Menurutnya, Revisi undang-undang yang sudah berusia 27 tahun ini dinilai mendesak demi mengakomodasi berbagai perkembangan zaman yang belum tersentuh hukum lama.
Mugiyanto juga membeberkan, beberapa isu baru yang diusulkan masuk dalam draf perubahan meliputi hak digital, hak atas lingkungan yang bersih dan sehat, perlindungan bagi pembela HAM , serta penguatan peran pemerintah sebagai pemegang tanggung jawab utama.
Selain itu, Pemerintah mengusulkan penguatan kewenangan bagi lembaga HAM nasional seperti Komnas HAM, Komnas Perempuan, Komisi Nasional Disabilitas, dan KPAI agar rekomendasi yang mereka keluarkan memiliki daya ikat yang lebih kuat.
Mugiyanto menambahkan, terobosan lain yang disiapkan adalah pembentukan Dana Abadi Pemajuan HAM dan Demokrasi guna mendukung program-program komunitas, akademisi, dan organisasi sipil secara kompetitif.
Merespon upaya tersebut, Wakil Rektor II Unesa Bidang Hukum, Ketatalaksanaan, Keuangan, Sumber Daya, dan Usaha, Prof.

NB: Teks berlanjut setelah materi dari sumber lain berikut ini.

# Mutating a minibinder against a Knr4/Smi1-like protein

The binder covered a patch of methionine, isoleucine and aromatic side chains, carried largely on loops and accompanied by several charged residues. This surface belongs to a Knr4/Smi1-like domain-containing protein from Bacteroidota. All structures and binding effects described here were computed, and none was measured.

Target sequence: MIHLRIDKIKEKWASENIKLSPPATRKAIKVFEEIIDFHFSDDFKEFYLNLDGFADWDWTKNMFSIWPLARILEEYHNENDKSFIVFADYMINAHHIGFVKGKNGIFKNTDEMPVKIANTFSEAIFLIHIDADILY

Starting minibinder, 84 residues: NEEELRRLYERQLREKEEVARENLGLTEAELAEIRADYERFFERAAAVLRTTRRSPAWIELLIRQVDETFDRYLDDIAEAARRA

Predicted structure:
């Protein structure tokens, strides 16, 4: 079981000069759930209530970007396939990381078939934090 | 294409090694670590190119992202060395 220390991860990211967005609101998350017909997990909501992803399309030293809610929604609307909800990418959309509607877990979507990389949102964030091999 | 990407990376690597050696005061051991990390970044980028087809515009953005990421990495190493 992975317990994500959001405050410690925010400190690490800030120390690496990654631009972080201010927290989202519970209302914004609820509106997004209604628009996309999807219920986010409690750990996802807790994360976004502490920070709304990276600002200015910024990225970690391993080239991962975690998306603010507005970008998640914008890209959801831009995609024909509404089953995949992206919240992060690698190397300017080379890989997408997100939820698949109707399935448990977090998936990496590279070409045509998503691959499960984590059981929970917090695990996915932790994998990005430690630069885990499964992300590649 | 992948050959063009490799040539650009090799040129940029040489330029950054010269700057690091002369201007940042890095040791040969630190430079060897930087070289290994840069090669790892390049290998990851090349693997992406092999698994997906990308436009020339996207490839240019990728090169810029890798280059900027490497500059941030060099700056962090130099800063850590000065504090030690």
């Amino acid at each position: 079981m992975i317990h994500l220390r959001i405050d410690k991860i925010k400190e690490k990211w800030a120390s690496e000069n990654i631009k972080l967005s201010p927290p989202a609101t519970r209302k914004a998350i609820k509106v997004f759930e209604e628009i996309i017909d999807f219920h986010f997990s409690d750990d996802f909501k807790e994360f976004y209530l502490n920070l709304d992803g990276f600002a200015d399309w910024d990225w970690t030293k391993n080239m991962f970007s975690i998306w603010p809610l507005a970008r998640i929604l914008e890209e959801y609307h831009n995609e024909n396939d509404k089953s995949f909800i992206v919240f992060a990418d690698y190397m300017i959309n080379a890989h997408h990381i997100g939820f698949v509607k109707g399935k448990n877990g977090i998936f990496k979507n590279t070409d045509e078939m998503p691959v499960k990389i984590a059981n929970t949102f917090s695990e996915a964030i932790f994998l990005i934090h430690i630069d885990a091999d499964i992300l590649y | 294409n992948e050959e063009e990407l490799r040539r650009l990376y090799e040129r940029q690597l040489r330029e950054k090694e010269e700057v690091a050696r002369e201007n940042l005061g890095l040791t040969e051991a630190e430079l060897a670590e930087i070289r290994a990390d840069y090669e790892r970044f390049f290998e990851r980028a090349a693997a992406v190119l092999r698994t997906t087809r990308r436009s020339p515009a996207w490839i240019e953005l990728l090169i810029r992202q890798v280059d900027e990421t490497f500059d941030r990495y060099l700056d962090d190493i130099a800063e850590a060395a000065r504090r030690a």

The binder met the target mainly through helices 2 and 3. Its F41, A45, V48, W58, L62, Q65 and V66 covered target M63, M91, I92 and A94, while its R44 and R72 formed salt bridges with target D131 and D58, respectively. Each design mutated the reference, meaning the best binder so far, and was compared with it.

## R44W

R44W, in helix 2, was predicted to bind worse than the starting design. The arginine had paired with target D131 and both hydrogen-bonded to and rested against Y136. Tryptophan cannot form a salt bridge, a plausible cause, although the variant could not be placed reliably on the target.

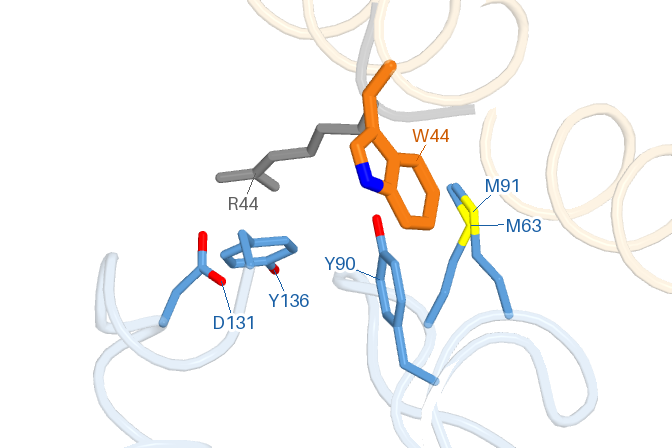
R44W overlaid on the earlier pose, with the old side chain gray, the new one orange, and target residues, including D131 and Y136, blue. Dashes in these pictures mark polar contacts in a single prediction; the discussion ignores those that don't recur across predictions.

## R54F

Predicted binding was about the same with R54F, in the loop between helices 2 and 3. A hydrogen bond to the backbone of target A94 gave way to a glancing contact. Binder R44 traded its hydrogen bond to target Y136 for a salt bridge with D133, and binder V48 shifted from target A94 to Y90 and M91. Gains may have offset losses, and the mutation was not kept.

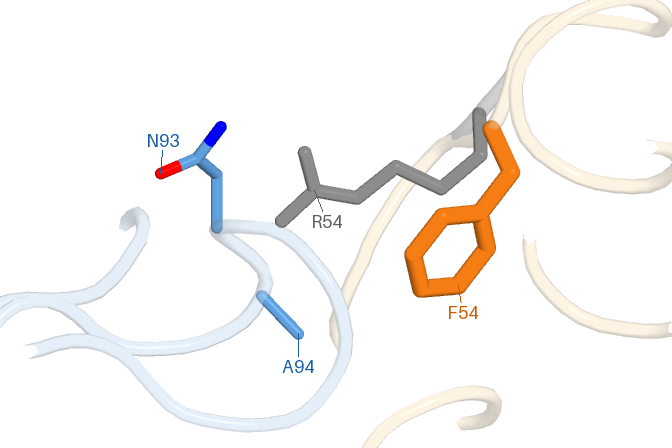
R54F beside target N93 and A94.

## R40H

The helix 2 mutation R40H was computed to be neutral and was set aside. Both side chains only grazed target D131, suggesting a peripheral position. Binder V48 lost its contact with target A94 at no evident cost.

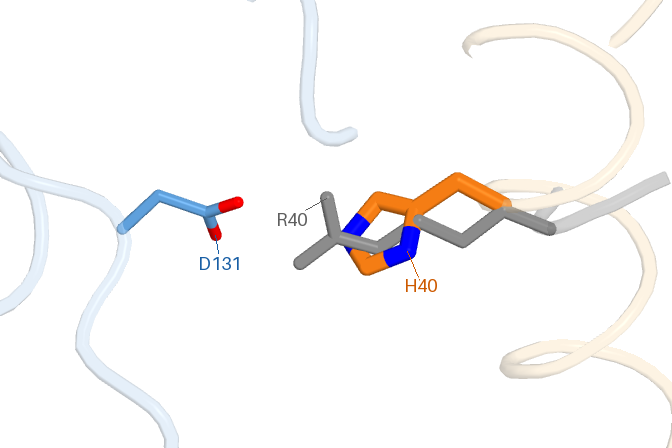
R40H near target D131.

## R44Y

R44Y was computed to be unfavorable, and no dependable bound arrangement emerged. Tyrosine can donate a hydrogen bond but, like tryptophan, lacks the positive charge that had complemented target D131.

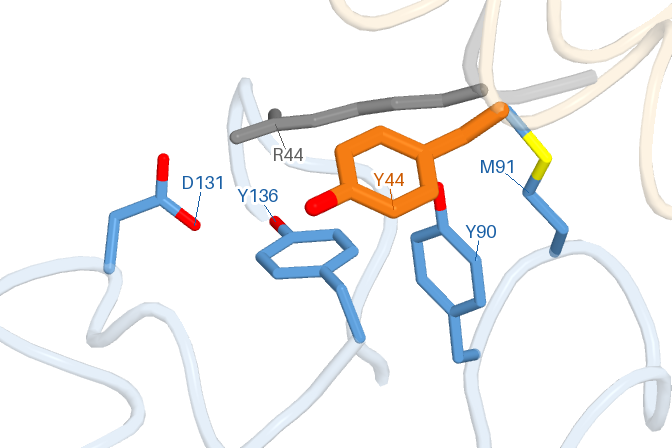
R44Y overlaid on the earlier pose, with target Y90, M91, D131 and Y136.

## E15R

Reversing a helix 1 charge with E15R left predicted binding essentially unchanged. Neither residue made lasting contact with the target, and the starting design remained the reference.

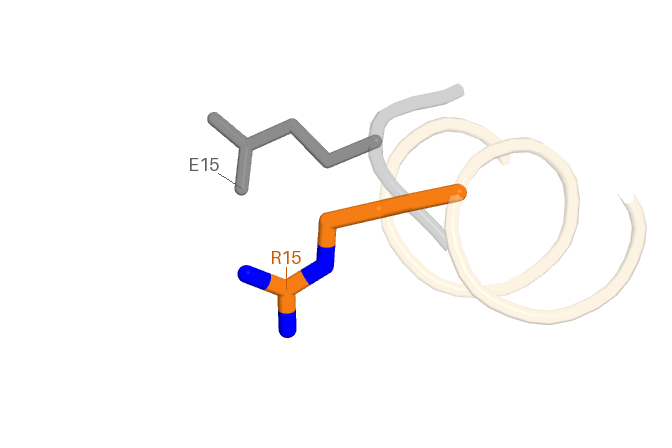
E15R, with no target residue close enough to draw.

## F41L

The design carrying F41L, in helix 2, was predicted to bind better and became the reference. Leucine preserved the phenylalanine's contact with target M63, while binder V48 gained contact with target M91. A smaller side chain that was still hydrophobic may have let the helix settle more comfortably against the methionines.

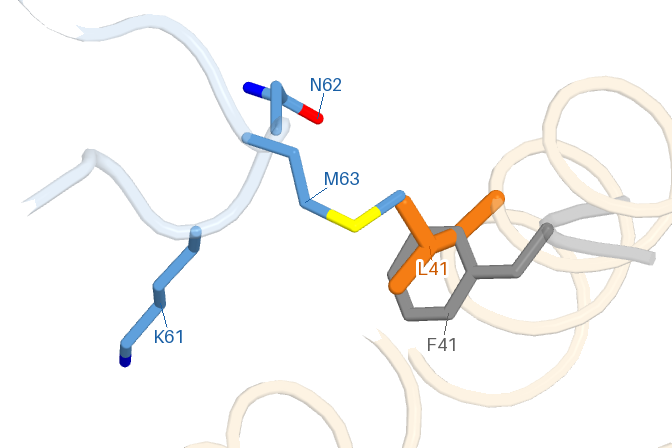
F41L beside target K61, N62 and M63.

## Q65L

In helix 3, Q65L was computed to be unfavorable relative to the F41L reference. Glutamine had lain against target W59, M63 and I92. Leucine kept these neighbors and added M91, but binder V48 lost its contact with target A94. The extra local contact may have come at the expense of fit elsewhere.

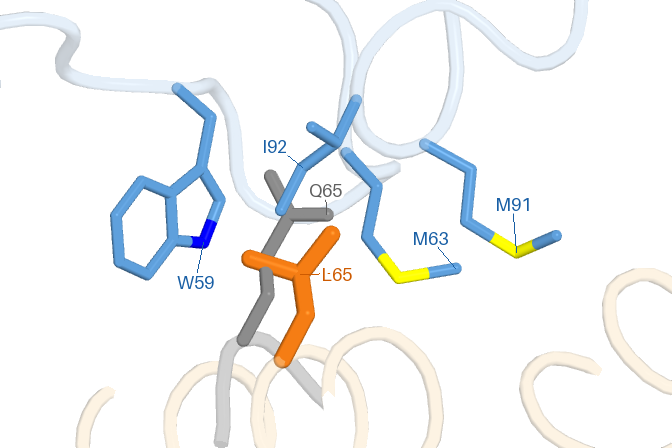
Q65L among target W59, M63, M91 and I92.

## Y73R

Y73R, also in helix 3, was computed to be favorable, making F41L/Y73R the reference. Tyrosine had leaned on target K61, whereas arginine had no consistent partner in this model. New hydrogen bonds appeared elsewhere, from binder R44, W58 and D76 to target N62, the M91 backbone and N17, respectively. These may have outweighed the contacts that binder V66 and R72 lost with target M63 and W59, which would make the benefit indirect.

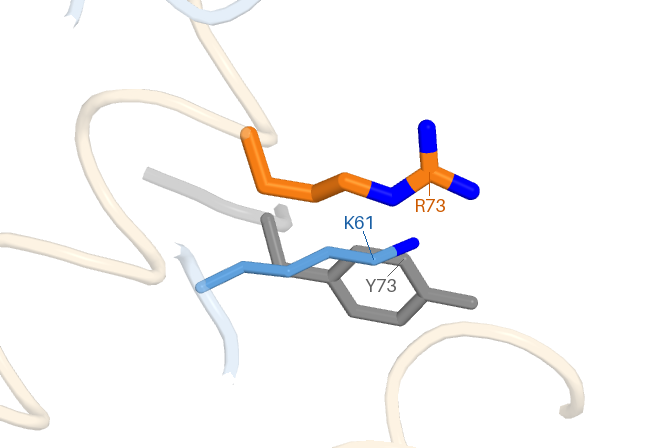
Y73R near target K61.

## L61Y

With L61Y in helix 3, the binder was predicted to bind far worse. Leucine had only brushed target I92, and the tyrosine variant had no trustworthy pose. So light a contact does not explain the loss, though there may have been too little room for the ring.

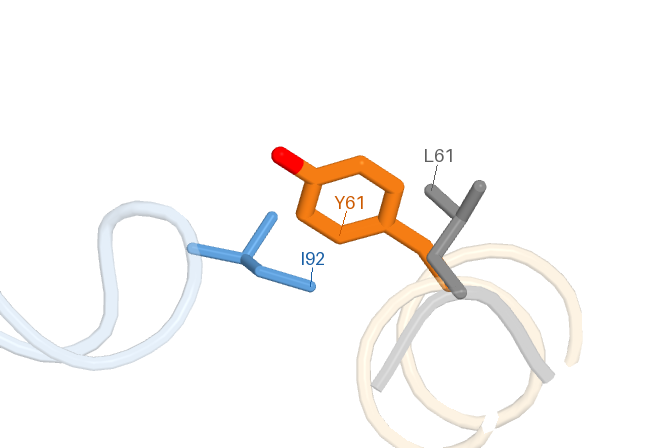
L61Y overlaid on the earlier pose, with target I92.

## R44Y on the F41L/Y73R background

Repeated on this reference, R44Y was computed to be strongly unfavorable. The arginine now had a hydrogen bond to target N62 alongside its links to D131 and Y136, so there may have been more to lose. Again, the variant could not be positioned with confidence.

Dr. Bachtiar Syaiful Bachri, M.Pd., mengungkapkan, evaluasi dan penyempurnaan regulasi dasar ini mutlak diperlukan.
"Kemajuan teknologi, transformasi digital, serta perubahan pola relasi sosial menghadirkan tantangan baru yang harus diakomodasi dalam kebijakan negara. HAM adalah pondasi penting dalam kehidupan berbangsa dan bernegara," ungkap Bachtiar.
Di sisi lain, Wakil Rektor I Bidang Pendidikan, Kemahasiswaan, dan Alumni Unesa, Prof. Dr. Madlazim, M.Si., menyambut positif rencana pendirian Pusat Studi HAM di lingkungan kampus.
Menurutnya, keberadaan lembaga ini dinilai akan memperkokoh tata kelola layanan akademik Unesa yang selama ini sudah berbasis pada nilai-nilai HAM.
"Setiap tahun Unesa menyiapkan ribuan calon guru. Pendidikan HAM dapat menjadi bekal penting sebelum mereka terjun ke sekolah, sehingga mereka mampu mengedukasi peserta didik, orang tua, dan masyarakat luas secara tepat," pungkas Madlazim.